Top predictive features from Random Forest:

  1. Condition Cluster (most important)
  2. Inpatient/Outpatient indicator
  3. Zipcode

Installation

Prerequisites

  • Python 3.8+
  • Google Colab (recommended) or local Jupyter environment

Dependencies

pip install pandas numpy scikit-learn xgboost tensorflow
pip install sentence-transformers transformers
pip install geopandas folium plotly
pip install dask tqdm seaborn matplotlib

Running the Notebooks

  1. Clone the repository:

    git clone https://github.com/KTB2110/InsuranceCoveragePrediction.git
    cd InsuranceCoveragePrediction
  2. Download the required datasets (see Datasets section below)

  3. Open notebooks in Google Colab or Jupyter and run cells sequentially

Recommended execution order:

  1. Dataset_prep.ipynb — Preprocess raw data
  2. final_eda.ipynb — Exploratory analysis
  3. price_transparency_census_eda.ipynb — Census data integration
  4. FeatureEngineering.ipynb — Feature engineering
  5. price_transparency_embeddings_clusters.ipynb — Generate embeddings and clusters
  6. FilteredDFBaselines.ipynb — Establish baselines
  7. RandomForest.ipynb — Train tree-based models
  8. xgboost_grid_search.ipynb — Tune XGBoost
  9. price_transparency_neural_net.ipynb — Train neural network

Dataset

The project uses the Healthcare Chargemaster Data from Kaggle, which contains hospital pricing information and negotiated rates with insurance companies.
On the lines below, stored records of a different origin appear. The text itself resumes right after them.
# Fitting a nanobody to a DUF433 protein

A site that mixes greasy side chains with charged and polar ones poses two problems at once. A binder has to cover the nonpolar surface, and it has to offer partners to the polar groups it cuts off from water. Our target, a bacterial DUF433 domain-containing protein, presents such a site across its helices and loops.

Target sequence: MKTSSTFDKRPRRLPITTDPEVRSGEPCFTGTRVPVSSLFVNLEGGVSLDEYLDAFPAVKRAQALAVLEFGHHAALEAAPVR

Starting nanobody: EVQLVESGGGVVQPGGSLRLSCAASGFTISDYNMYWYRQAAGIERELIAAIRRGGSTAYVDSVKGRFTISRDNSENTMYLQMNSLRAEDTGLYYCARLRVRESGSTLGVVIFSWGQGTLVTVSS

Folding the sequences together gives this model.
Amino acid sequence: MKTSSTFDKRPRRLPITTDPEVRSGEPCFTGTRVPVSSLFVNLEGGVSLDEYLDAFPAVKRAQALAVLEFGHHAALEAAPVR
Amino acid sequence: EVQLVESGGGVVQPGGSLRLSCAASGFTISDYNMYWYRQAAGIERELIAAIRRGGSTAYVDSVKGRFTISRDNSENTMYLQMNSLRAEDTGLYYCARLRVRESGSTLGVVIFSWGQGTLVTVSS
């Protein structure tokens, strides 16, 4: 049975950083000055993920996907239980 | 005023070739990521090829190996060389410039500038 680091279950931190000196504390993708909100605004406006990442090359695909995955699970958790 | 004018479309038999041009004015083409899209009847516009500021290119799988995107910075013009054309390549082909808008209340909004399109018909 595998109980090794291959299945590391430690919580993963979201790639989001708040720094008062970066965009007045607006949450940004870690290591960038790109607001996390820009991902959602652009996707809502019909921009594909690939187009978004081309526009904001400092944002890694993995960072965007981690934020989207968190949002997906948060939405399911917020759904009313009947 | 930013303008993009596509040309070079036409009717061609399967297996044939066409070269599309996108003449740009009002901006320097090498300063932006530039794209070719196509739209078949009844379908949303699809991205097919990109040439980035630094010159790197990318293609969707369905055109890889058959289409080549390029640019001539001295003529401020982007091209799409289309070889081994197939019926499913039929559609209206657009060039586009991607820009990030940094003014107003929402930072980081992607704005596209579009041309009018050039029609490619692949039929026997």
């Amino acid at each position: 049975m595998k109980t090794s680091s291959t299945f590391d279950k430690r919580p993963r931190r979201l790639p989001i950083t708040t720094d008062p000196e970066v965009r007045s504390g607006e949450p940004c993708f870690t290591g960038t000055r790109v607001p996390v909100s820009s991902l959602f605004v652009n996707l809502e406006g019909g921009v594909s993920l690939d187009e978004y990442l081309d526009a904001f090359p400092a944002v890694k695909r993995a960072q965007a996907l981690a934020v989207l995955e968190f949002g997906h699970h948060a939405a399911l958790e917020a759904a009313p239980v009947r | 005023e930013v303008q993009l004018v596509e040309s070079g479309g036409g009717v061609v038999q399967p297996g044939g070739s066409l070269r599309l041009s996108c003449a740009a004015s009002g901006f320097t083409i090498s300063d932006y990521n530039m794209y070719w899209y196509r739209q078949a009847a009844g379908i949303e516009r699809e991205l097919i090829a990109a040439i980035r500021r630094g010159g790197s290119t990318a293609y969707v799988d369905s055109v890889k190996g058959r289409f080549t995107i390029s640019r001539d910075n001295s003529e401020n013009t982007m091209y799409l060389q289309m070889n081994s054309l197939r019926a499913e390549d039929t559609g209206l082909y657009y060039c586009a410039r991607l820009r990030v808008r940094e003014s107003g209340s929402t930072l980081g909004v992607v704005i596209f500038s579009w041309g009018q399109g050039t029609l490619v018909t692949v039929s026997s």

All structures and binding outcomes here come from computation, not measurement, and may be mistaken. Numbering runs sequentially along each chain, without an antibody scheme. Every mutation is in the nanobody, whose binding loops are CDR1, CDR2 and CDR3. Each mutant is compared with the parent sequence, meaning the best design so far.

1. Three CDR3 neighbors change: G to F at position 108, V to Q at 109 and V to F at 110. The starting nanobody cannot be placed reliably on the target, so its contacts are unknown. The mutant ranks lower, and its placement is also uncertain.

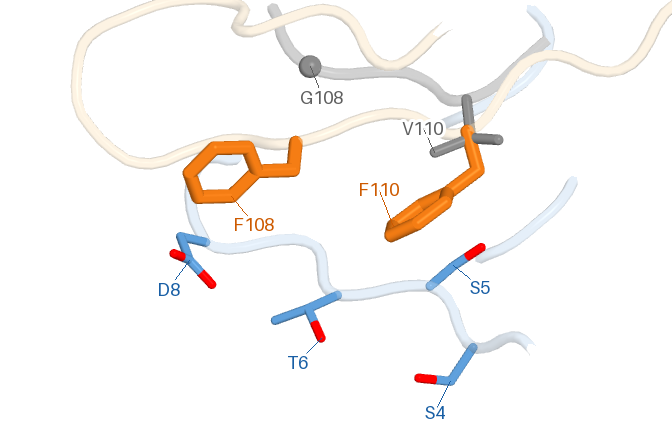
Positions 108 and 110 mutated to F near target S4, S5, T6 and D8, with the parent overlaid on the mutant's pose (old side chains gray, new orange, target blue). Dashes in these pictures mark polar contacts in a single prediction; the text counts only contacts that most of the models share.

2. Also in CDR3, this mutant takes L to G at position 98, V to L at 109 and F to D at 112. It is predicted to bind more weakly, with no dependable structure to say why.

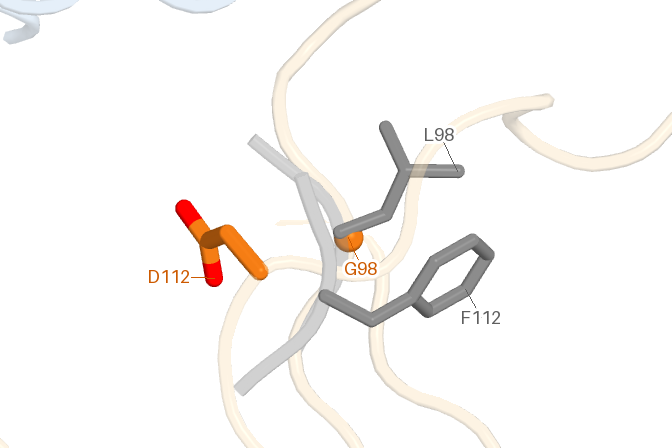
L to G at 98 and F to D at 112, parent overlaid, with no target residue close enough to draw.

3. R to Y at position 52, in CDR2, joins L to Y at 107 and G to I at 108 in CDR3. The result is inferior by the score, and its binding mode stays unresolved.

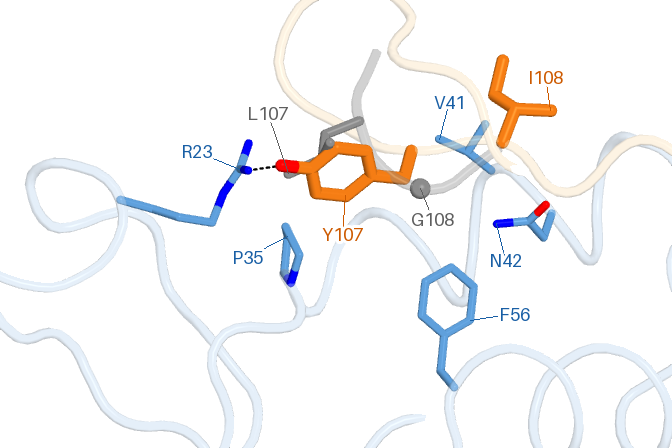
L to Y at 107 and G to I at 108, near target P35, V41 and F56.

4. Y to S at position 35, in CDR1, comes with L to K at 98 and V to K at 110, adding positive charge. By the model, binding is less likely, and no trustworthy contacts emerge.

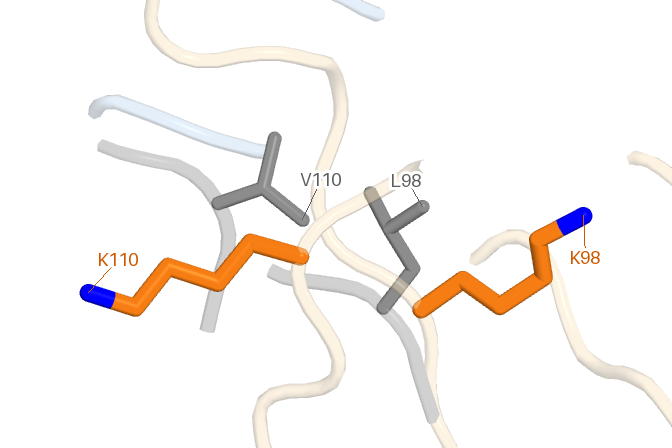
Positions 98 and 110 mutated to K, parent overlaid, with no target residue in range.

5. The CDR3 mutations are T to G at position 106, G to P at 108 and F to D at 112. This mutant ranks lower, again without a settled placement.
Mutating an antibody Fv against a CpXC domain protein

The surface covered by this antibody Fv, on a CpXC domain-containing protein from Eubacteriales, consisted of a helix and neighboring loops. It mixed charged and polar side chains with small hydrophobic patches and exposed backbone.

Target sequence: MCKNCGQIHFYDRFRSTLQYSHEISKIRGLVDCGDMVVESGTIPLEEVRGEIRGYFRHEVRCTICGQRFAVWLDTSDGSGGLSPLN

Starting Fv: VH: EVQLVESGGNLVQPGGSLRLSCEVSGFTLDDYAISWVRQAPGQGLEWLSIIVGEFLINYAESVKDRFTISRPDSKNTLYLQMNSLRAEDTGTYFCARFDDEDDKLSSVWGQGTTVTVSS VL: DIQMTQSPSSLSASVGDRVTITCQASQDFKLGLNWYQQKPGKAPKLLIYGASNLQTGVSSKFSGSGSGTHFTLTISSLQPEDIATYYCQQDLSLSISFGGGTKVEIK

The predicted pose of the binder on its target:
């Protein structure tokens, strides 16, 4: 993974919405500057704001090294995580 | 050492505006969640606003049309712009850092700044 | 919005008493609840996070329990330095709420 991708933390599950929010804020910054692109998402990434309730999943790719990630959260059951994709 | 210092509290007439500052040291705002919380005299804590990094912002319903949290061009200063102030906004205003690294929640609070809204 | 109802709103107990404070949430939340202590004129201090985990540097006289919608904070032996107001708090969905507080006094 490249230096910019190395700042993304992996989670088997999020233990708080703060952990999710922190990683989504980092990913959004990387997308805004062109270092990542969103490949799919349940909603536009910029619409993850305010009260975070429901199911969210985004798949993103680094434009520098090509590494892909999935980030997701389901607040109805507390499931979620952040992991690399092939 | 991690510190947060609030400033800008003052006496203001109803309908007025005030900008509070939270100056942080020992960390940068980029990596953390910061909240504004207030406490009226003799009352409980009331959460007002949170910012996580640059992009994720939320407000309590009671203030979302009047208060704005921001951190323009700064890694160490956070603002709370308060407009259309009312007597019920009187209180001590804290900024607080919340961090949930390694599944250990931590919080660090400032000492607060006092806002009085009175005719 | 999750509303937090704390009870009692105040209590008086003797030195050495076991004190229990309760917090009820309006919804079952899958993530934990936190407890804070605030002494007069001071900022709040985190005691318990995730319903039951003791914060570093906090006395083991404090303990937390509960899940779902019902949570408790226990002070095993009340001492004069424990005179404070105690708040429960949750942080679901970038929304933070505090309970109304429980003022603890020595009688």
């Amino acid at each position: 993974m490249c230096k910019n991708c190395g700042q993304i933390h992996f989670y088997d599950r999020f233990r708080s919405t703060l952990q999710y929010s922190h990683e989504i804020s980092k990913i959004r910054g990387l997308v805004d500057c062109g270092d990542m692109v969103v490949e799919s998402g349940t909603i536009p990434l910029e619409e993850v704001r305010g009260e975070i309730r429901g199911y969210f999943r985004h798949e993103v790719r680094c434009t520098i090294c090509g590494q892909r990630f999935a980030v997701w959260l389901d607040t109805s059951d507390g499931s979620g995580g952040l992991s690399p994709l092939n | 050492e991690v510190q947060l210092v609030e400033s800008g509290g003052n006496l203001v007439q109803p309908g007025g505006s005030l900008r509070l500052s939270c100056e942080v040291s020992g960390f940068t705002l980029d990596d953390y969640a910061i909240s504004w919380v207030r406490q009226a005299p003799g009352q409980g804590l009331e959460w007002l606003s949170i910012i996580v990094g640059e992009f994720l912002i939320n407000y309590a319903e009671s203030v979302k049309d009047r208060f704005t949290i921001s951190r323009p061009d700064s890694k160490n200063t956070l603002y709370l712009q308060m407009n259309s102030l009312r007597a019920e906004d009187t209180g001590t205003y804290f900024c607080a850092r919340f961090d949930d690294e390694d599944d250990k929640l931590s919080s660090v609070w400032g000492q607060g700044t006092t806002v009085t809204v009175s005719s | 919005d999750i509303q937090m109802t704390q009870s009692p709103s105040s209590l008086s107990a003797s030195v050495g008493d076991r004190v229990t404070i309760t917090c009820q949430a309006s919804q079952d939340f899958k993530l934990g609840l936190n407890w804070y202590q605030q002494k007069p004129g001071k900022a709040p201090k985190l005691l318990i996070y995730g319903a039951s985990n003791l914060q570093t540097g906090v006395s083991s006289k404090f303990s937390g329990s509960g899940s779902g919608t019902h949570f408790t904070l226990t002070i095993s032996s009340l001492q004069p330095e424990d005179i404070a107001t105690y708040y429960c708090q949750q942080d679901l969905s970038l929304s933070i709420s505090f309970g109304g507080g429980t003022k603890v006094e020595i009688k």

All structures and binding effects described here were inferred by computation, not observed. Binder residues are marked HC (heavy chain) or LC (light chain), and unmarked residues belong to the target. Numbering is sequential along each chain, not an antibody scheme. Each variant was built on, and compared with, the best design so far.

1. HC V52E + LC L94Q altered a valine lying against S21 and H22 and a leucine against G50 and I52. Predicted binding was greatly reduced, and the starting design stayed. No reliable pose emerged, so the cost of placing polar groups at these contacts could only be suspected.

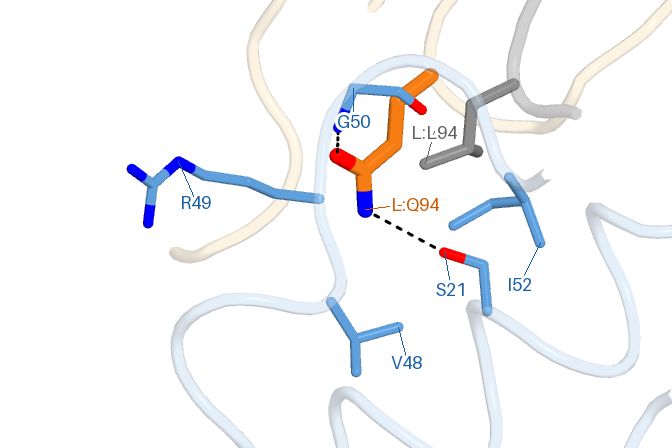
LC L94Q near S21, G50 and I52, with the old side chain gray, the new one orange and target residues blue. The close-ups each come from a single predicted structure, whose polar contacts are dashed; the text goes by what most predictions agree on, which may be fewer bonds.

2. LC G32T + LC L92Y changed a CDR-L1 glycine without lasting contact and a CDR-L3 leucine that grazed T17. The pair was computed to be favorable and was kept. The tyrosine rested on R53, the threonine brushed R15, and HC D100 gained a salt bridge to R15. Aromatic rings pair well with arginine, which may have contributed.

Source: Healthcare Chargemaster Data on Kaggle


Results Visualization

Model Comparison

The Neural Network achieved the lowest RMSE of 6,550.17 on the full dataset and 4,270.19 on the filtered dataset (prices ≤ $35,000).

Key Insights

  • Condition clustering provided valuable insights into pricing patterns, highlighting opportunities to analyze healthcare costs further
  • The variability of prices among insurers and conditions suggests that narrowing the price range improves model performance
  • Geographic and demographic features (ZIP code, census data) contribute meaningfully to price prediction

Future Work

  • Incorporate additional features such as hospital-specific operational metrics and administrative costs
  • Explore temporal data to analyze pricing trends over time
  • Extend the model to states other than Michigan
  • Standardize and accurately cluster itemized descriptions of medical treatments for better price determination across condition categories

License

This project is licensed under the MIT License - see the LICENSE file for details.